Is dereferencing const_cast of this UB? Is there any time dereferencing the result from const_cast ing the constness of a pointer away doesn't invoke UB?

(I know the above example is bad practice, bad design, and could be solved with mutable - that's not the point)

Answer 1

Is dereferencing const_cast of this UB? Is there any time dereferencing the result from const_casting the constness of a pointer away doesn't invoke UB?

Not always, only if the object is const (the A instance is const A x; ) and the dereference is used to modify the data. If it is only used to read it will not be undefined behavior, if the object is not const, (maybe not at all, maybe a const-reference to a non-const object) it won't be UB either.

Answer 2

No, it is only UB if the referenced object has been declared as const originally and you subsequently modify the data obtained by the cast (§5.2.11/7 and §7.1.6.1/4). The following is legal:

A a;
a.get()->clear();

while this isn't (and is consequently UB):

A const a;
a.get()->clear();

Answer 3

No. To wit:

5.2.2 Function call

5 [ Note: a function can change the values of its non-const parameters, but these changes cannot affect the values of the arguments except where a parameter is of a reference type (8.3.2); if the reference is to a const-qualified type, const_cast is required to be used to cast away the constness in order to modify the argument's value. Where a parameter is of const reference type a temporary object is introduced if needed (7.1.6, 2.14, 2.14.5, 8.3.4, 12.2).

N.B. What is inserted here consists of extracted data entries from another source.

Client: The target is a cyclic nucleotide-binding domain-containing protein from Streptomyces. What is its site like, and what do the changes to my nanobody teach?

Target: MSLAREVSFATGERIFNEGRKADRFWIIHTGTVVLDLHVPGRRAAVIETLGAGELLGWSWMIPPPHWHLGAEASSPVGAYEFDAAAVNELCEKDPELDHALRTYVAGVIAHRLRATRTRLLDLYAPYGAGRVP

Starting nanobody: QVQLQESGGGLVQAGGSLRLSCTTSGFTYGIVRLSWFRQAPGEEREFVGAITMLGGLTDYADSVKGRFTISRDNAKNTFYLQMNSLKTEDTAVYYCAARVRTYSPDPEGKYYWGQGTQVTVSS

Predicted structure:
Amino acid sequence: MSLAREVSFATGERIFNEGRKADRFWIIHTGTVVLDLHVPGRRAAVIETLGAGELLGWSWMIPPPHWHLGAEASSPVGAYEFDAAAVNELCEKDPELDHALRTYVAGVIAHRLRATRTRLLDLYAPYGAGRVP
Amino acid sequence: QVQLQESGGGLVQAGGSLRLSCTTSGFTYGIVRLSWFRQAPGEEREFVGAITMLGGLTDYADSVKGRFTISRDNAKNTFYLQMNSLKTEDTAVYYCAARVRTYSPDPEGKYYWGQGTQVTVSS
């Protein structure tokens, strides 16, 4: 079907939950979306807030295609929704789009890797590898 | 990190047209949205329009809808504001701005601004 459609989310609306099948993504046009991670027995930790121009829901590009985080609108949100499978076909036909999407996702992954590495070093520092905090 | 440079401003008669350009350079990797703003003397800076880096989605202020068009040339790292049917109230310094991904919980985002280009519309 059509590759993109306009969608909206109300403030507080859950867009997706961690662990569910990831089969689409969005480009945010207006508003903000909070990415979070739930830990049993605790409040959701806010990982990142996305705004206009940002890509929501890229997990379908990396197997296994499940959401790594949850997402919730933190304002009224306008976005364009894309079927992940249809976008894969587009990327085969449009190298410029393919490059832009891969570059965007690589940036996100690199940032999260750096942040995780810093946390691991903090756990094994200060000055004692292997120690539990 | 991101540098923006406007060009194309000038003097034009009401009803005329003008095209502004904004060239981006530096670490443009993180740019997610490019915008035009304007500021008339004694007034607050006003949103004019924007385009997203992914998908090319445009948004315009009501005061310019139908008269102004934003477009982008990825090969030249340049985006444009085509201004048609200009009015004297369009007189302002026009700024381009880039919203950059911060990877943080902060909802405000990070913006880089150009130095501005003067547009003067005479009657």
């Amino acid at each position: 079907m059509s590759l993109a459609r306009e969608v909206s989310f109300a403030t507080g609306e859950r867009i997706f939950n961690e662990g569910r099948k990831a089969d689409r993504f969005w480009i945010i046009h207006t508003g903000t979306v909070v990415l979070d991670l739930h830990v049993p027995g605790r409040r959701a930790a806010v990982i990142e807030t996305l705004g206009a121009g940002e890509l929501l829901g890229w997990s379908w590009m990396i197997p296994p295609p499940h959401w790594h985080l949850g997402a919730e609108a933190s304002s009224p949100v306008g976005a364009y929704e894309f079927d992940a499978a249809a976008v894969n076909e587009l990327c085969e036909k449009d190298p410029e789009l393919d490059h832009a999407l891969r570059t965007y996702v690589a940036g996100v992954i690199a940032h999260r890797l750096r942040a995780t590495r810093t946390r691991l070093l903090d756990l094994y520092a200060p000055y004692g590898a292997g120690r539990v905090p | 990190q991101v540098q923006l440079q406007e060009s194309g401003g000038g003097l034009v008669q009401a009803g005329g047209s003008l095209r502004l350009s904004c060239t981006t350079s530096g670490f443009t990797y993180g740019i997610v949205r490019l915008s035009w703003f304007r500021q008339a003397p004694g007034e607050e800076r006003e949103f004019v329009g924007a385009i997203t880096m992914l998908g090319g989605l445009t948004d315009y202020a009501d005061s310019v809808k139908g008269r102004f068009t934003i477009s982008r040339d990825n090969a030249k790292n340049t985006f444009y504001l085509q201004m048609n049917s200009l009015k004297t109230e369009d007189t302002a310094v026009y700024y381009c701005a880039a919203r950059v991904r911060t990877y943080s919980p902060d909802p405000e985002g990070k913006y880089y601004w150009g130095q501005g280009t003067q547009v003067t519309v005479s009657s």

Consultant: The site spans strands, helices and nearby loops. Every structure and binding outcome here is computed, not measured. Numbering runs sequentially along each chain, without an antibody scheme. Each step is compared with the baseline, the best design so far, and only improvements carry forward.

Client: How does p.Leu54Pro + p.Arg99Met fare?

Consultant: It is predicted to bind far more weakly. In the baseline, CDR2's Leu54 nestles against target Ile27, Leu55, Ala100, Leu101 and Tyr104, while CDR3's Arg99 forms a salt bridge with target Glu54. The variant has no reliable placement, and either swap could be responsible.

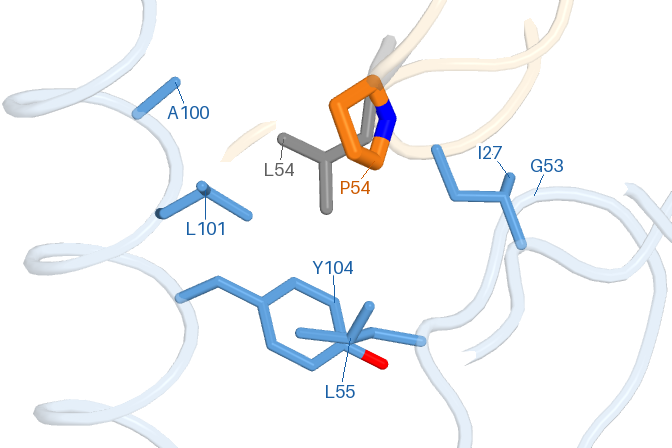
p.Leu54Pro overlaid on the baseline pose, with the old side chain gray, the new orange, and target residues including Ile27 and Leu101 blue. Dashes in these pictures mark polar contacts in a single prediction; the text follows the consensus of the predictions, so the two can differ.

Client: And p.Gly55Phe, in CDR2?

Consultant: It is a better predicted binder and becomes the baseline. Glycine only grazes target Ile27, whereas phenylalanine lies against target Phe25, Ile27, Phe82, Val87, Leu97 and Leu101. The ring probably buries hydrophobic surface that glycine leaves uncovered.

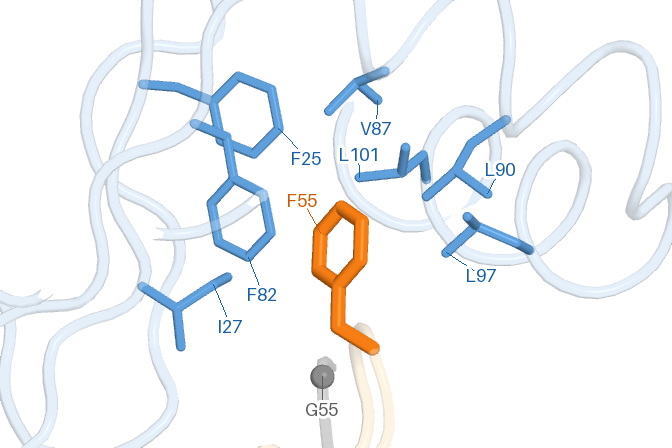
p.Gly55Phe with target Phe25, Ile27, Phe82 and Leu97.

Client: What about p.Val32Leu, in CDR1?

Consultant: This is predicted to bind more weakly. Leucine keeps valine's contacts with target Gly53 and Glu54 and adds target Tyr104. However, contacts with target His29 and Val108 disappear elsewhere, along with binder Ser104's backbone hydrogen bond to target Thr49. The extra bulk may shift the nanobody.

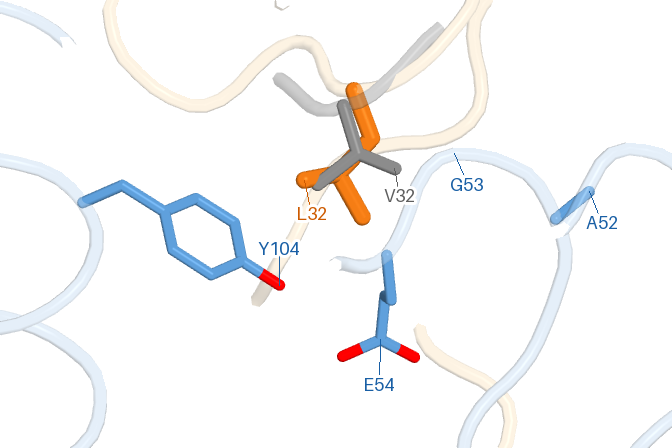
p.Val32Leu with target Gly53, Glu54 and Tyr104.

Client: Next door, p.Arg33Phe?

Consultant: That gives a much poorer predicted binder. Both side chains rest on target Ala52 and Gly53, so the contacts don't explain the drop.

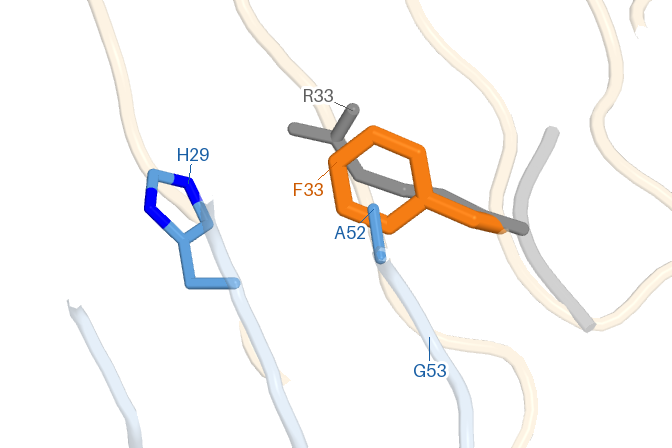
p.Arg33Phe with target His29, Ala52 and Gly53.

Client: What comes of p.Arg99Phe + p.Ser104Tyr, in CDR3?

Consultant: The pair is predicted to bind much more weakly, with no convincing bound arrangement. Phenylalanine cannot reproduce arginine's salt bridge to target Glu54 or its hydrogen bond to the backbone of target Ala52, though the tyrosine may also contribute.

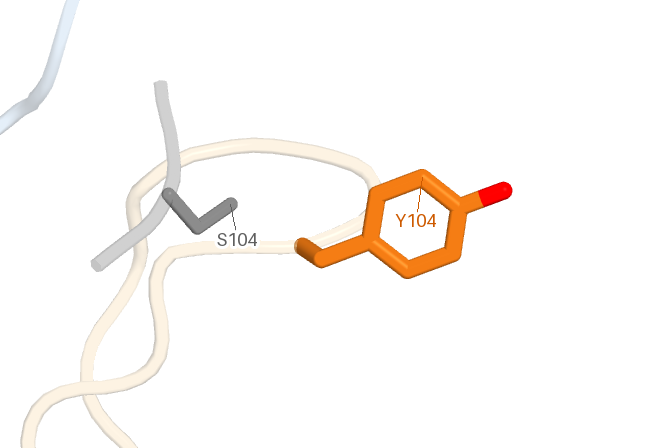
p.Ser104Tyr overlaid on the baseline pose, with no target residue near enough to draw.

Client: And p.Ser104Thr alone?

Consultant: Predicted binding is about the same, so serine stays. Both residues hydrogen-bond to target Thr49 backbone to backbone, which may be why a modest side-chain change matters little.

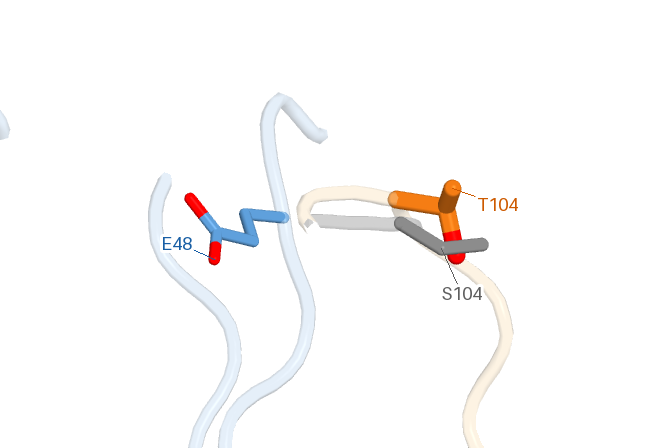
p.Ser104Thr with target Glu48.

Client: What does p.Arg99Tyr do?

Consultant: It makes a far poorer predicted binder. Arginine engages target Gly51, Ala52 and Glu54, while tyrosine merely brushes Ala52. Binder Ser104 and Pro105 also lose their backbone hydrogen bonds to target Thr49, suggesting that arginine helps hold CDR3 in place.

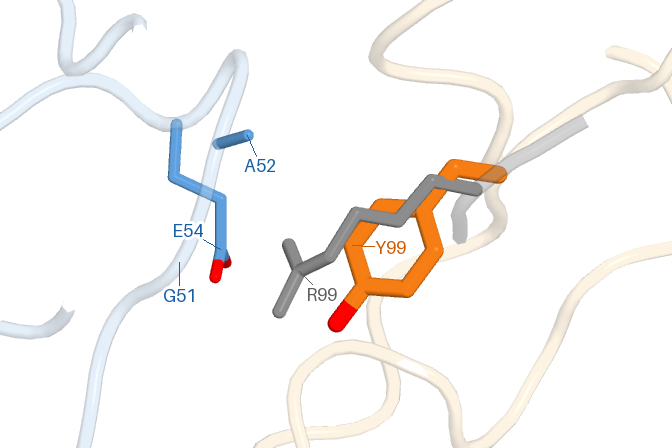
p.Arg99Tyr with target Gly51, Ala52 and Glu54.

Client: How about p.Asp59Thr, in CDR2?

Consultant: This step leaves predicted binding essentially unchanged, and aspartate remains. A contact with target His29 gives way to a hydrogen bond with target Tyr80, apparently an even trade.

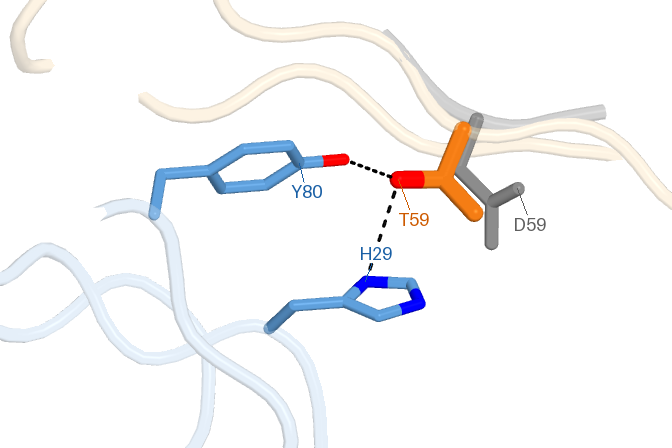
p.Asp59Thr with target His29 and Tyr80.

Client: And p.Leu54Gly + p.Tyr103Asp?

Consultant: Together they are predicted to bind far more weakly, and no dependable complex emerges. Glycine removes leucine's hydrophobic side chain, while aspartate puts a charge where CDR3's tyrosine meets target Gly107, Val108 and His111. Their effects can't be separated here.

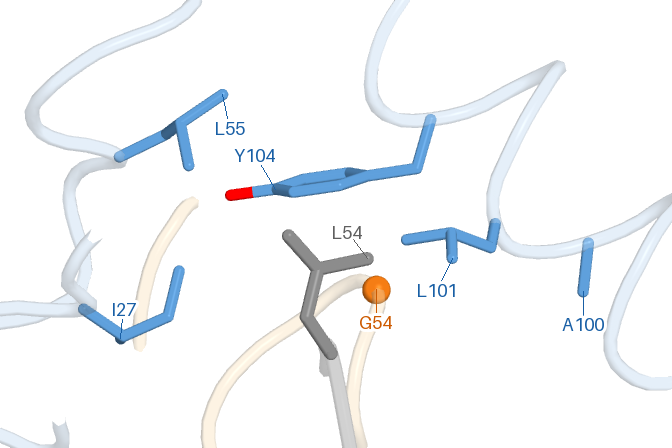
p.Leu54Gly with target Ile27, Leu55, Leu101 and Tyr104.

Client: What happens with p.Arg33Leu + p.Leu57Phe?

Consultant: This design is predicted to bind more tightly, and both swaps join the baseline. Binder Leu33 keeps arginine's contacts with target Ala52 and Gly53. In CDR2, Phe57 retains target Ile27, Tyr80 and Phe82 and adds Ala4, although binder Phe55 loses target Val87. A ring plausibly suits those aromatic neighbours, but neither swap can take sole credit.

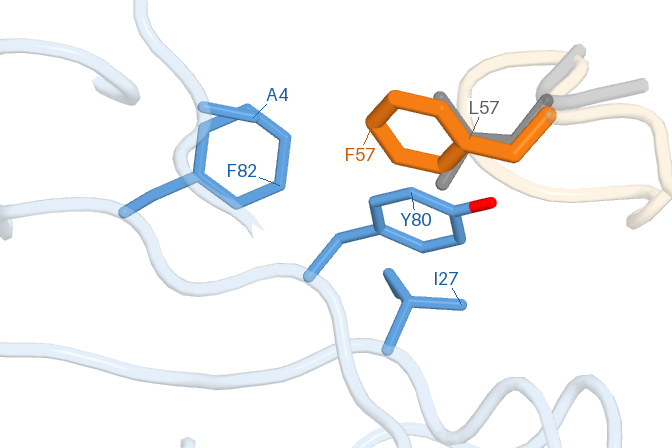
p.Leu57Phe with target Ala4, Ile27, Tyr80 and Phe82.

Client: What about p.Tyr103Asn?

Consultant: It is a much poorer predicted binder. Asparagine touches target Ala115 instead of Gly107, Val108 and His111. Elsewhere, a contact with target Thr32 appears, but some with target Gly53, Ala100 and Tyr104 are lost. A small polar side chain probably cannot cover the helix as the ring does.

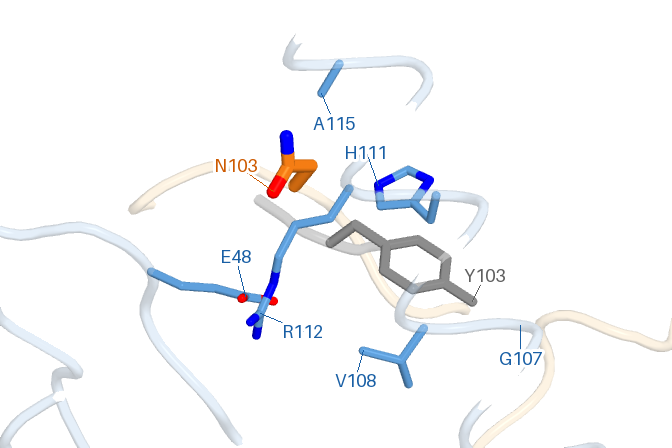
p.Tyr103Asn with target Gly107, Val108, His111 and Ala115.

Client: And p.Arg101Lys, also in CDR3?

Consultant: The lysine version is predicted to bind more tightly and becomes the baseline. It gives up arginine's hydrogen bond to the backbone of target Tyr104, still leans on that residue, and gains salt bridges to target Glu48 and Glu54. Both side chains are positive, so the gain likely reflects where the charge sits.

In addition, it is possible to modify the values of nonconstant objects through pointer parameters. —end note ]

However,

5.2.11 Const cast

12 [ Note: some conversions which involve only changes in cv-qualification cannot be done using const_cast. For instance, conversions between pointers to functions are not covered because such conversions lead to values whose use causes undefined behavior. For the same reasons, conversions between pointers to member functions, and in particular, the conversion from a pointer to a const member function to a pointer to a non-const member function, are not covered. —end note ]

Answer 4

A compiler is free to store a const value in read-only memory, it is free to make assumptions that it will never change when optimising the program. If you cast away the constness, you are breaking the contract with the compiler so technically anything can happen.

Realistically, it is pretty rare for a compiler to do something that will be broken by const_cast-ing, but in theory it is possible.